Beim klassischen Crowdfunding bekommst du typischerweise eine Belohnung als Gegenleistung. Beim Crowdinvesting steht stärker eine finanzielle Perspektive im Zusammenhang mit Unternehmensfinanzierung im Vordergrund.
Wie funktioniert klassisches Crowdfunding praktisch?
Du unterstützt ein Projekt innerhalb einer Kampagne auf einer Plattform. Wenn die Kampagnenbedingungen erfüllt sind, wird das Vorhaben umgesetzt und du erhältst die vorgesehene Gegenleistung. Je nach Ablauf können bei Nichterfüllung unterschiedliche Regelpfade greifen.
Welche Belohnungen gibt es typischerweise?

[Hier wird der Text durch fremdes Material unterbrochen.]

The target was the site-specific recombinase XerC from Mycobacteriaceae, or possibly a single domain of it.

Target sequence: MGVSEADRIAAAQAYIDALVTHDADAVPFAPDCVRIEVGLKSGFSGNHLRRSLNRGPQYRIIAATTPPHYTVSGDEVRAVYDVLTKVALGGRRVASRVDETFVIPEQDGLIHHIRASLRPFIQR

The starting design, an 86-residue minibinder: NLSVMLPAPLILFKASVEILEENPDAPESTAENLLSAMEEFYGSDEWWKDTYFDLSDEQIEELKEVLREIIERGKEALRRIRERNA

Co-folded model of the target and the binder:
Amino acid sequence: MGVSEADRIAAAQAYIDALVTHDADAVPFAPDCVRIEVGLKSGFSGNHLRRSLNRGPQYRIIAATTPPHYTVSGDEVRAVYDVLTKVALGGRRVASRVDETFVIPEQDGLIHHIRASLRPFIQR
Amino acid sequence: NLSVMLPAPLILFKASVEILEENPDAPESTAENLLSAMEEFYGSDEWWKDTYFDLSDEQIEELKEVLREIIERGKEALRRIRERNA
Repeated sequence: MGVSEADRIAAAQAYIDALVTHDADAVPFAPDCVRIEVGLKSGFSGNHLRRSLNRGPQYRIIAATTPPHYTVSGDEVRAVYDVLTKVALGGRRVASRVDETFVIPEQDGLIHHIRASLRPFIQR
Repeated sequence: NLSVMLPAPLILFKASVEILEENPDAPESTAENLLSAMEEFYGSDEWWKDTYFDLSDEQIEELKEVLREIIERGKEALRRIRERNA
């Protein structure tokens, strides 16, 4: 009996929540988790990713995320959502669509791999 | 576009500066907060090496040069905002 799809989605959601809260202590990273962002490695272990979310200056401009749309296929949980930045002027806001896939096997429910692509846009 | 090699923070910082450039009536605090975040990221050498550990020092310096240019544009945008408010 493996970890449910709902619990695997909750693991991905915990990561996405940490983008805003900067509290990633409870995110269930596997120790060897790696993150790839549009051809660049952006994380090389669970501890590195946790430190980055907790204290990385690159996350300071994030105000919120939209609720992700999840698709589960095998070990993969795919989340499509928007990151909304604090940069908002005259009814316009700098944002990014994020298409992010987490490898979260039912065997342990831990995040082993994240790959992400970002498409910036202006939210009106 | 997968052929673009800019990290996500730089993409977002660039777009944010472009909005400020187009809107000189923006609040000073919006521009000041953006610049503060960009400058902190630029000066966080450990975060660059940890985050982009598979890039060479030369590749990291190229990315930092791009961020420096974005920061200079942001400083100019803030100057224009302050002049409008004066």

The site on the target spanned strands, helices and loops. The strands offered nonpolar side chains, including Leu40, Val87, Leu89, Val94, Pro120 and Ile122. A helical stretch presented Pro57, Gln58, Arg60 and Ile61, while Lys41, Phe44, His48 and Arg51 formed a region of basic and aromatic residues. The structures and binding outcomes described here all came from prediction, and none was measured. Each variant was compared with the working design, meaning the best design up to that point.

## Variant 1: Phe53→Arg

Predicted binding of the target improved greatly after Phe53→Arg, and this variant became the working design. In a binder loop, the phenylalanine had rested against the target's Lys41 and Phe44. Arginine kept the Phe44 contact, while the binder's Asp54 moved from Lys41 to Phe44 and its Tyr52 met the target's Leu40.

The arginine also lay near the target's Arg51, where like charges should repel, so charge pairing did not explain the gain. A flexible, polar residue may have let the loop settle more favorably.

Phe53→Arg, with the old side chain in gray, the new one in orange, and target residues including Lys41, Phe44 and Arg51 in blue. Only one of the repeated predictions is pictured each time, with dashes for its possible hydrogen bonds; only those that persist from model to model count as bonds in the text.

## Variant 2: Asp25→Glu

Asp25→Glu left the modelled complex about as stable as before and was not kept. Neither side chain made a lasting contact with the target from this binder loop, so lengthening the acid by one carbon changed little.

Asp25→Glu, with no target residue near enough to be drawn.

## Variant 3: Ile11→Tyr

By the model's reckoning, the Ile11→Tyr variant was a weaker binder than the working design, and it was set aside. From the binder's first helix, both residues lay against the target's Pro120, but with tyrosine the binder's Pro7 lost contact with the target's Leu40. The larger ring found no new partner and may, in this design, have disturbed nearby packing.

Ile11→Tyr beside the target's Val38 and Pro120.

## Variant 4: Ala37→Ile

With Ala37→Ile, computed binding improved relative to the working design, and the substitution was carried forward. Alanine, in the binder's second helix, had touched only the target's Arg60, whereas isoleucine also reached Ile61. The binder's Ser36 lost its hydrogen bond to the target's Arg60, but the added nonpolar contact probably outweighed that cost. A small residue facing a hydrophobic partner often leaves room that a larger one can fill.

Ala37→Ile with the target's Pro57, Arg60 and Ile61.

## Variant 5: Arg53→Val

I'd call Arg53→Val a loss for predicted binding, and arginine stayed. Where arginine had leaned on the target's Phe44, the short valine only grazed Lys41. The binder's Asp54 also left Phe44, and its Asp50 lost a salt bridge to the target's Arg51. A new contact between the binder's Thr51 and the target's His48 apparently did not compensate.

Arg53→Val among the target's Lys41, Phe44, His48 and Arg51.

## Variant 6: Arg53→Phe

Oft sind es Produkte, Goodies oder Erlebnisse. Je genauer Umfang und Umsetzung beschrieben sind, desto besser kannst du die Leistung einordnen.
Ist klassisches Crowdfunding risikofrei?
Nein. Projekte können scheitern oder sich verzögern. Hinzu kommt können sich Details im Verlauf ändern. Deshalb solltest du prüfen, wie transparent Projekt, Ablauf und Lieferung beschrieben sind.
Welche Projekte sind für klassisches Crowdfunding geeignet?
Klassisches Crowdfunding passt besonders gut zu Projekten mit klarer Zielsetzung, nachvollziehbarer Umsetzung und einer erkennbaren Zielgruppe.